About this task: Below are entries with pictures among them; reproduce exactly, and only, the lines from the one containing "In CDR3, L99" down to the one containing "L99F with target K7 to P11.", without the pictures.

Excerpted data:

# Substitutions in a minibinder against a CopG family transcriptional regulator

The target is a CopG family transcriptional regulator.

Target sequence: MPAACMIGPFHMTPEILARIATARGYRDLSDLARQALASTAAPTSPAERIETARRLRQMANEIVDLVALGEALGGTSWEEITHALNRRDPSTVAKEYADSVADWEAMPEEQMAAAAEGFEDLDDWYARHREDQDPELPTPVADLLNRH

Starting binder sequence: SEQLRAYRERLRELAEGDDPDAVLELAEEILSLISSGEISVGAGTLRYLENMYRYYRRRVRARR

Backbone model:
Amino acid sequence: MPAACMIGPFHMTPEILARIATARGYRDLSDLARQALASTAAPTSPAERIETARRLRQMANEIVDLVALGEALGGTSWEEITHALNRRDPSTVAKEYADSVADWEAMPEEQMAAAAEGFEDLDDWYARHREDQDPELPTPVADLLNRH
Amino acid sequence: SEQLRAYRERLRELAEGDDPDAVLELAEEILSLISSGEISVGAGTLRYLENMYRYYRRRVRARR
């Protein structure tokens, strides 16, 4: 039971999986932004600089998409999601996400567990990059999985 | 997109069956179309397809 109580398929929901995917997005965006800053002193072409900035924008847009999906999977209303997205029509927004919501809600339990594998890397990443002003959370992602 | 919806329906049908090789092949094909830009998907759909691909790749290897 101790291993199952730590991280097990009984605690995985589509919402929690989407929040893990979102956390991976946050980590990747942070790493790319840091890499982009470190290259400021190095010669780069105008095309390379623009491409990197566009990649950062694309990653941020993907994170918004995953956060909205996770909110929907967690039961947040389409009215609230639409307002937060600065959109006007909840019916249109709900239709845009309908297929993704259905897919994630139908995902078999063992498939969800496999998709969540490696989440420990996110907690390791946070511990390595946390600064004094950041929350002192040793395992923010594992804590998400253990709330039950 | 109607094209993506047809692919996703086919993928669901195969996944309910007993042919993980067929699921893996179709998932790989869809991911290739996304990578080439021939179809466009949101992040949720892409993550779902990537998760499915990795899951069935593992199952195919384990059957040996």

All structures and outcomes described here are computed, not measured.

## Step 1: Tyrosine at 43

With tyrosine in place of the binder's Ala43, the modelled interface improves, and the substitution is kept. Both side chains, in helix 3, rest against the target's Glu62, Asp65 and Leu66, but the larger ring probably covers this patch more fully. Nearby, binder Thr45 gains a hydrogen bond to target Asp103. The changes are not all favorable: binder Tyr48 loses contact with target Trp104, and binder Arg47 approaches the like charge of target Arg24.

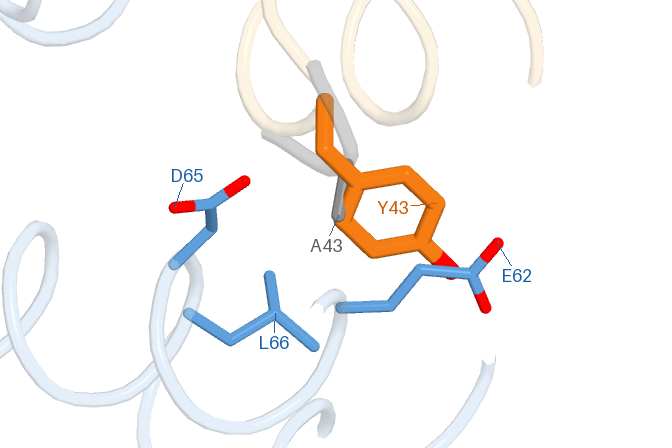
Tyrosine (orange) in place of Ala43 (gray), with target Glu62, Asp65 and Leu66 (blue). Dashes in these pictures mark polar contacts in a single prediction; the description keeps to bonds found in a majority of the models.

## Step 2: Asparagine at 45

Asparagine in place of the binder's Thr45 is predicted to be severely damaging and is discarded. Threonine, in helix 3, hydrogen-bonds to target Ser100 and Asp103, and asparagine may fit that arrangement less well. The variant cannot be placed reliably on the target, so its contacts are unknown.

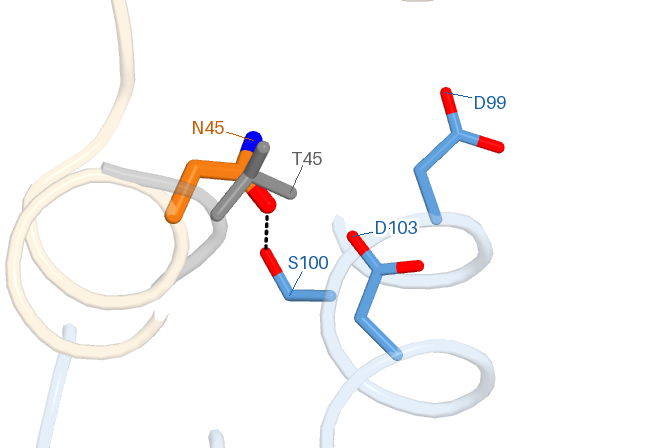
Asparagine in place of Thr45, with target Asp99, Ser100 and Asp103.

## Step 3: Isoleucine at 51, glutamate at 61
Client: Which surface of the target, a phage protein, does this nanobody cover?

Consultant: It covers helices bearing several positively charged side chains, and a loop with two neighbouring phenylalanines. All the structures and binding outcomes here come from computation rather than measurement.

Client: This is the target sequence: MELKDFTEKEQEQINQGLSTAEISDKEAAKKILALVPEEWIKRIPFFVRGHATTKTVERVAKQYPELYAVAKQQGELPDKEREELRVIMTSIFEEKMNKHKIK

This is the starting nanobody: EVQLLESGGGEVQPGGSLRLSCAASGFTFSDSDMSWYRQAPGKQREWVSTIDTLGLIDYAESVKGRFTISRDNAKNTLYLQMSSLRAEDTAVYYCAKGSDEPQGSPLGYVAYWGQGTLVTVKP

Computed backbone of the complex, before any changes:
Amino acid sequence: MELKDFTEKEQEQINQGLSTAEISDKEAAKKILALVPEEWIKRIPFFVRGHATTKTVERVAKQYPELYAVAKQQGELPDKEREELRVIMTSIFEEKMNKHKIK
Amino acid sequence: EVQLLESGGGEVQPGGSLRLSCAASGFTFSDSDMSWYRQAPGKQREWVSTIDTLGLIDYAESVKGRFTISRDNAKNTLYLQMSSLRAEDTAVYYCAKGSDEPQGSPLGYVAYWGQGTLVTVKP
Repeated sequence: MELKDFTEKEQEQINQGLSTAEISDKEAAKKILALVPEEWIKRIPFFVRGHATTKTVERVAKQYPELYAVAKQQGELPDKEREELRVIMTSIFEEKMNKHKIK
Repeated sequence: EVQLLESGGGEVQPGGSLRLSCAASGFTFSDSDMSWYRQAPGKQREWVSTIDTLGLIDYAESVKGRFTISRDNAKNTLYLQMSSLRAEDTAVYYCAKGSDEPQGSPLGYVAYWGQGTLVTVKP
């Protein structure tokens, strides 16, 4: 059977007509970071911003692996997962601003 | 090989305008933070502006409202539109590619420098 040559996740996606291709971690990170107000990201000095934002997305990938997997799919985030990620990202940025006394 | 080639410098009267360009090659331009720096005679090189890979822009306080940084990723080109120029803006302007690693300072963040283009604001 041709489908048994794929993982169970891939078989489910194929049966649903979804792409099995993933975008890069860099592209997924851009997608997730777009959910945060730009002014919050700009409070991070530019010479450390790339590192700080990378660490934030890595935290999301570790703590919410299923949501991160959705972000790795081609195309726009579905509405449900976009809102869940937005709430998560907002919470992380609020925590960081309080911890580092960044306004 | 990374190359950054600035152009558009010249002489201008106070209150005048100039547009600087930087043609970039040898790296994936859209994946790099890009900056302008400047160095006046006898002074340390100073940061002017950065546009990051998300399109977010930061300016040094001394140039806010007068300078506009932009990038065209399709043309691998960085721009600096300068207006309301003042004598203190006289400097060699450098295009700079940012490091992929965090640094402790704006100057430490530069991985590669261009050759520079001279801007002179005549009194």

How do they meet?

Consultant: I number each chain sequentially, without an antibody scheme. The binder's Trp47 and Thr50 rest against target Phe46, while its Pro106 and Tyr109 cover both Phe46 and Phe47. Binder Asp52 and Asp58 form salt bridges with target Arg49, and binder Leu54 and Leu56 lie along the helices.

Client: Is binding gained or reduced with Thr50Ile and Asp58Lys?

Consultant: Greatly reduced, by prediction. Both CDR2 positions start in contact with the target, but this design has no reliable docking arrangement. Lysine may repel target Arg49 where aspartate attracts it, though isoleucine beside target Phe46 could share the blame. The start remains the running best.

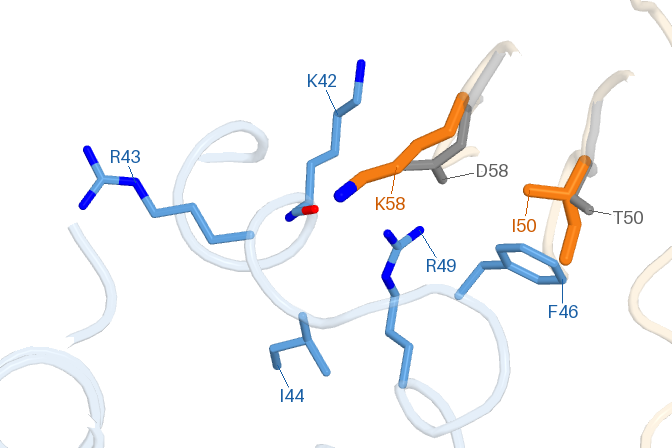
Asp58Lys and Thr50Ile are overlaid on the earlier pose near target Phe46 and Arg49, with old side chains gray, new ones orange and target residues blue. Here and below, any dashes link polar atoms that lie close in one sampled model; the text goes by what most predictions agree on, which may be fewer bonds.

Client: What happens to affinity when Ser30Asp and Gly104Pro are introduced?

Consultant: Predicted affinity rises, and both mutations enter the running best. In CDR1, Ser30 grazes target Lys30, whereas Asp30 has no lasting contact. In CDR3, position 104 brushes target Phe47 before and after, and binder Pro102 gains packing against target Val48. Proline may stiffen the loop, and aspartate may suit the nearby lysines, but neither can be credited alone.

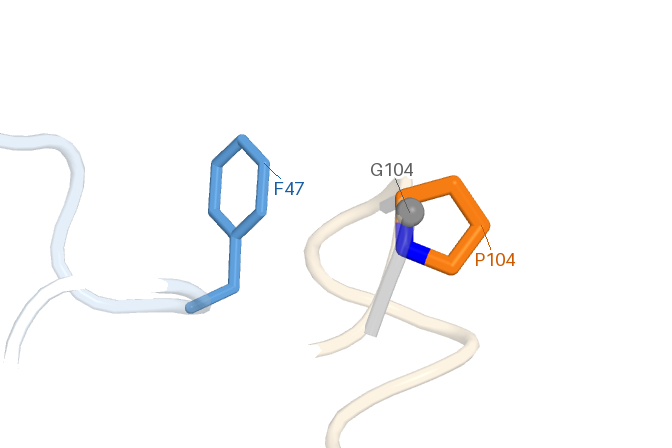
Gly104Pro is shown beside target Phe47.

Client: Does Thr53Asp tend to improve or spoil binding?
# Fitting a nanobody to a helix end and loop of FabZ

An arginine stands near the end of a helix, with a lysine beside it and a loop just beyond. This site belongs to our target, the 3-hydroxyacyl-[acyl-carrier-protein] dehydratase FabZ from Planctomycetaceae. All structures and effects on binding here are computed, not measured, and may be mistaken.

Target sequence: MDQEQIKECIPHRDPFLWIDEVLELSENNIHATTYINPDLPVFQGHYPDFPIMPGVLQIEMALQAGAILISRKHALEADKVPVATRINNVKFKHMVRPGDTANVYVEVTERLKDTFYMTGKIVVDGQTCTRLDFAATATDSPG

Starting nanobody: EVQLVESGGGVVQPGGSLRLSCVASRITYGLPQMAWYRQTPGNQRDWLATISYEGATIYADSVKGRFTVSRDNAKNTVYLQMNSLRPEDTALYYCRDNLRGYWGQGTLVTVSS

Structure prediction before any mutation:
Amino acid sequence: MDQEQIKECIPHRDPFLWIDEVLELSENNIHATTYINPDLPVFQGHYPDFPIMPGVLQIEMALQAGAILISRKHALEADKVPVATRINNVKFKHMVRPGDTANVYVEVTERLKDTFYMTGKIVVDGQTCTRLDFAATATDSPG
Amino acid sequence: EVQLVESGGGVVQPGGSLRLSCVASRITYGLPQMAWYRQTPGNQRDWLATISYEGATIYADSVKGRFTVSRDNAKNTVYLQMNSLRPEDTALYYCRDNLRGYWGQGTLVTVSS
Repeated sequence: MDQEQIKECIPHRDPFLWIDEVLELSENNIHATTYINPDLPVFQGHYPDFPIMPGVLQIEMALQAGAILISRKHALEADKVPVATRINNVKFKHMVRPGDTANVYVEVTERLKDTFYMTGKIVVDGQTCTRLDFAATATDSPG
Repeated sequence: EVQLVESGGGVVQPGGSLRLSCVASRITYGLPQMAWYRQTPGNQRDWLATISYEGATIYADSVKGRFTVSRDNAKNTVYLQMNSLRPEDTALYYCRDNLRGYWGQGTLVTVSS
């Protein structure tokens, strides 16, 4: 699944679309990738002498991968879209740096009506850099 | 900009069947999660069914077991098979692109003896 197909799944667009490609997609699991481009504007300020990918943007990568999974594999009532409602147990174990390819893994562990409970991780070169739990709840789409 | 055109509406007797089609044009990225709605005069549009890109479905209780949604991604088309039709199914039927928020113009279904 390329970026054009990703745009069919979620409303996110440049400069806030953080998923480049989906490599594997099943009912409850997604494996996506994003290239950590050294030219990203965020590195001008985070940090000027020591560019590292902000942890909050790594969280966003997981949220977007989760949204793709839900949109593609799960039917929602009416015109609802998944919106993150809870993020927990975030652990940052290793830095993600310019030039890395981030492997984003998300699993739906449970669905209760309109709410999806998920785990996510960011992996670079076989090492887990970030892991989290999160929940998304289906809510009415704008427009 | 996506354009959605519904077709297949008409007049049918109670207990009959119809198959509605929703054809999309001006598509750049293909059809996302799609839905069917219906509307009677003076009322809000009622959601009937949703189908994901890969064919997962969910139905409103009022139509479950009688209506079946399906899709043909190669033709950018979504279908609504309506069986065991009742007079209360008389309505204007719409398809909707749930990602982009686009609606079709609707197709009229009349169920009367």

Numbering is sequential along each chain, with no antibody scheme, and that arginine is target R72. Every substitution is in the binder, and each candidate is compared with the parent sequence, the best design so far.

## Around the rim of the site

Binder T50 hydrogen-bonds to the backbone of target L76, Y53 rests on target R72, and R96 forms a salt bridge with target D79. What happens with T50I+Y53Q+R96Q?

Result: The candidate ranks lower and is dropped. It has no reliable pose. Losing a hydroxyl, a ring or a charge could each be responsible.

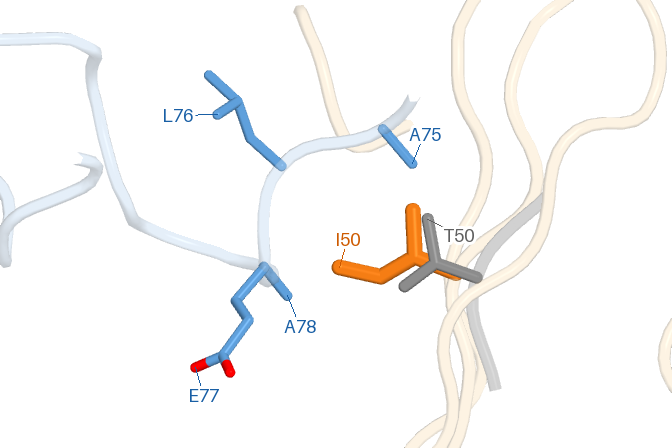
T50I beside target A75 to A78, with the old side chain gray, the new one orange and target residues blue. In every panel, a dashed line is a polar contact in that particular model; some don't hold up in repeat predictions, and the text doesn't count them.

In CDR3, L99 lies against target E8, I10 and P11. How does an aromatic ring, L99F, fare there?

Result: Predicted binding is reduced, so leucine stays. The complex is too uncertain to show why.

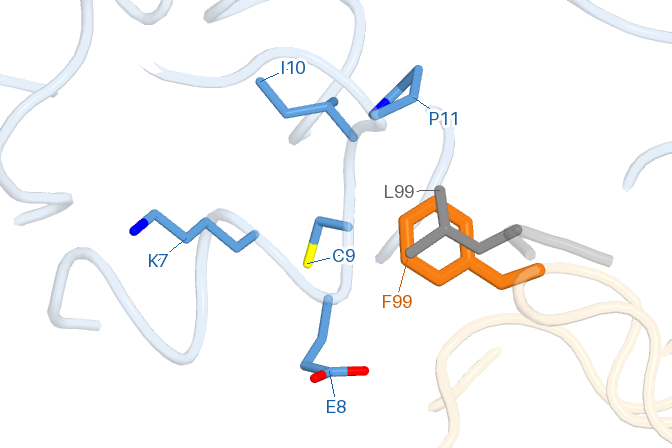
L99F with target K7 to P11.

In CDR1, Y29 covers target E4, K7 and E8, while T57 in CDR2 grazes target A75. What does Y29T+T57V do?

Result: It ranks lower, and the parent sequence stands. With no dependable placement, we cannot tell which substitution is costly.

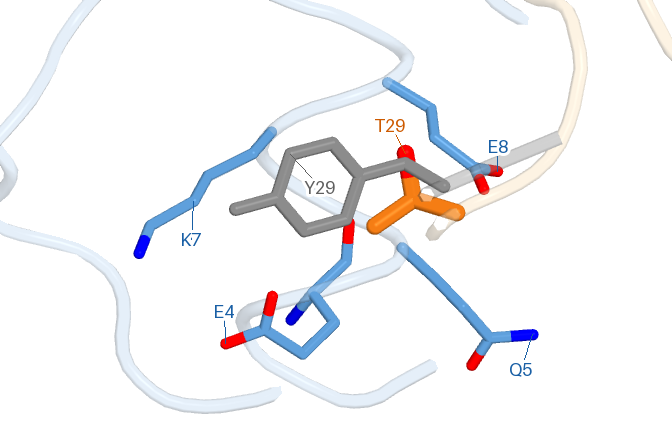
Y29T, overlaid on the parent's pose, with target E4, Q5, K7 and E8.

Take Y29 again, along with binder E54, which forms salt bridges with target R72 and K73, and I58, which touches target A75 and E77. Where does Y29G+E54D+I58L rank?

Response:
In CDR3, L99 lies against target E8, I10 and P11. How does an aromatic ring, L99F, fare there?

Result: Predicted binding is reduced, so leucine stays. The complex is too uncertain to show why.

L99F with target K7 to P11.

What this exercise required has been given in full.